= Allianz Kompass Europa =

Swiss political organization

The Kompass Europa Alliance is a Swiss political organization that opposes the planned agreements on the further development of bilateral treaties between Switzerland and the European Union (EU) on their current basis. In particular, it rejects Switzerland's integration into the institutional conditions proposed by the EU. The alliance proposes alternative directions for Switzerland's foreign policy. It is supported by prominent figures from industry, finance, and consulting.

== Arguments Against Further Development of Bilateral Treaties with Dynamic Legal Adoption ==
In 2021, Kompass Europa articulated its objections to the then-negotiated framework agreement between Switzerland and the EU, publishing a corresponding manifesto.

Since 2022, the Swiss Federal Council has been negotiating with the EU on the further development of bilateral treaties. The new negotiating positions were formalized as a package solution. The Kompass Europa Alliance conducted an assessment and concluded that Switzerland is fundamentally politically and structurally incompatible with the EU. It argues that Switzerland's rights as a sovereign EU partner would be undermined. The alliance warns that dynamic legal adoption would lead to a downward leveling of the Swiss economy. It has critically analyzed and clarified the individual treaty components. The benefits of free movement of persons are controversially assessed. Heinrich Fischer, president of the alliance, argues that the EU has a greater interest in the free movement agreement than Switzerland. Alfred Gantner, a co-founder, opposes unrestricted access to the Swiss labor market through free movement, advocating for Switzerland to independently select desired workers, stating: "We can recruit in the EU at any time."
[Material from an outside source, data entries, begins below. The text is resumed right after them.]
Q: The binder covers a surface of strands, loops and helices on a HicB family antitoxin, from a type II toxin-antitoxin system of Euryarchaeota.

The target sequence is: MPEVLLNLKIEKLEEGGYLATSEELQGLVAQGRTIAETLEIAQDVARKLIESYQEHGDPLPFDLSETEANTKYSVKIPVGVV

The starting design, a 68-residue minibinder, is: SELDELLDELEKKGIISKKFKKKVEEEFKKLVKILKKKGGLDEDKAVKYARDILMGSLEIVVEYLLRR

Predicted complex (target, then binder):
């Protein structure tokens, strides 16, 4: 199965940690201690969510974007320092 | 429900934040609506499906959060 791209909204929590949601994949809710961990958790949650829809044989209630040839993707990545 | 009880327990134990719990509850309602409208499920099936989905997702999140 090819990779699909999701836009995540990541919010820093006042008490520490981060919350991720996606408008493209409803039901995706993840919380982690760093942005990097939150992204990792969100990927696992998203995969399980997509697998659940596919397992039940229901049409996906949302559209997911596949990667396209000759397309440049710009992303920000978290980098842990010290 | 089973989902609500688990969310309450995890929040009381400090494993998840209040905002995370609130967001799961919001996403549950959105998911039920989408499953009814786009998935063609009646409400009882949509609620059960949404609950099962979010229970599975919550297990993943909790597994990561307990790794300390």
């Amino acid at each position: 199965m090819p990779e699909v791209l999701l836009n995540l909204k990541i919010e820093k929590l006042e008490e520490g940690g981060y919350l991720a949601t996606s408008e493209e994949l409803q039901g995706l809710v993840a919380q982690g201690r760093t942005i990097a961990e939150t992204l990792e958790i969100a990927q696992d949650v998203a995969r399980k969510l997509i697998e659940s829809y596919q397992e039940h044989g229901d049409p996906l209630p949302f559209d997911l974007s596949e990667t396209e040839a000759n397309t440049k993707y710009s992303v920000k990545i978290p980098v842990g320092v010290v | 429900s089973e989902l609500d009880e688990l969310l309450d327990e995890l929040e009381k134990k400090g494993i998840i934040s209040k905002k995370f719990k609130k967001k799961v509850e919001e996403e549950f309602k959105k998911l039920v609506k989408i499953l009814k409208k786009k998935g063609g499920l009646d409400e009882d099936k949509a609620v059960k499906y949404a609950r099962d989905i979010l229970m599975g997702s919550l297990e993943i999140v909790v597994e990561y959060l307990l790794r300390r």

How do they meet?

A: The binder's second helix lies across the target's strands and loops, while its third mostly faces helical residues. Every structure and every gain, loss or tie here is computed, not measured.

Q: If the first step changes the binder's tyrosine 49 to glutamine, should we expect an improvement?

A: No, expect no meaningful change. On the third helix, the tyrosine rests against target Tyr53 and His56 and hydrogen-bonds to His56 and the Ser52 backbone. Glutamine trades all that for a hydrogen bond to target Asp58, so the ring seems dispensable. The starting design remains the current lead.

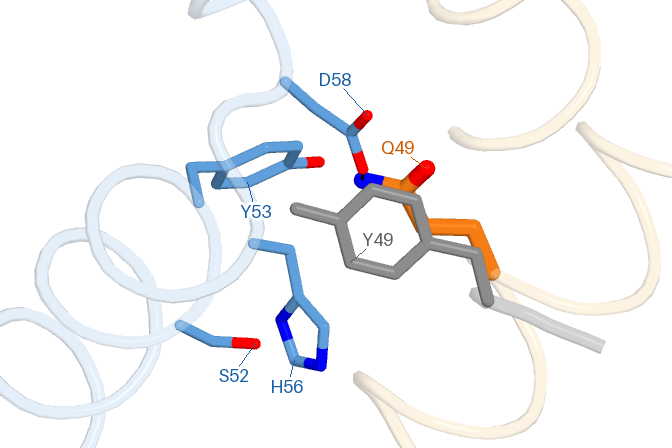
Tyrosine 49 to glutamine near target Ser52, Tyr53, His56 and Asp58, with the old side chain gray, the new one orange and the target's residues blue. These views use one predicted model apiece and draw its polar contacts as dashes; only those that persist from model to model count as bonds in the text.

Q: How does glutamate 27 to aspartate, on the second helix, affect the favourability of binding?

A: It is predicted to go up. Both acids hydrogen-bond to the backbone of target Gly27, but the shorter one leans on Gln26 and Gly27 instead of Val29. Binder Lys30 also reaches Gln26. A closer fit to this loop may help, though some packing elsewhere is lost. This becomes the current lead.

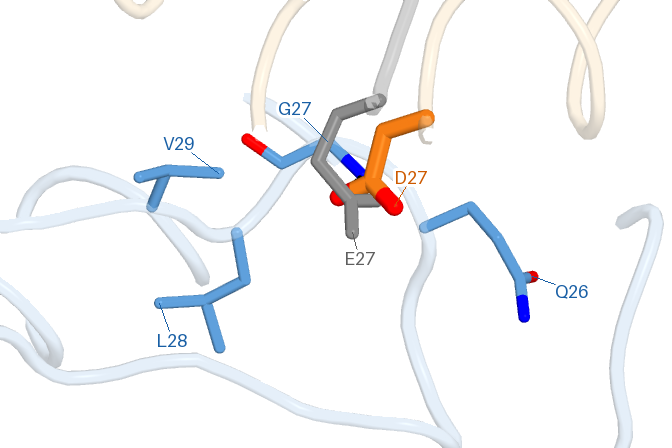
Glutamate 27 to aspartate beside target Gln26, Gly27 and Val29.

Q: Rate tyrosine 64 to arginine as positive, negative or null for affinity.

== Swiss Popular Initiative ==
On October 1, 2024, a committee closely associated with the alliance began collecting signatures for the federal popular initiative titled For a Direct-Democratic and Competitive Switzerland – No EU Passive Membership (Kompass Initiative). The initiative committee comprises 27 individuals, including one member of the National Council (Diana Gutjahr, SVP), one member of the Council of States (Hans Wicki, FDP.Liberals), entrepreneurs Daniel Aegerter, Alfred Gantner, Urs Lehmann, and Jörg Wolle, the editor-in-chief of Nebelspalter, Markus Somm, former TV presenter Kurt Aeschbacher, and former ski racer Bernhard Russi. The initiative's founders include those of the Partners Group. Unlike initiatives driven by political parties, established associations, NGOs, or professional political activists, this initiative stems from new economic and public groupings.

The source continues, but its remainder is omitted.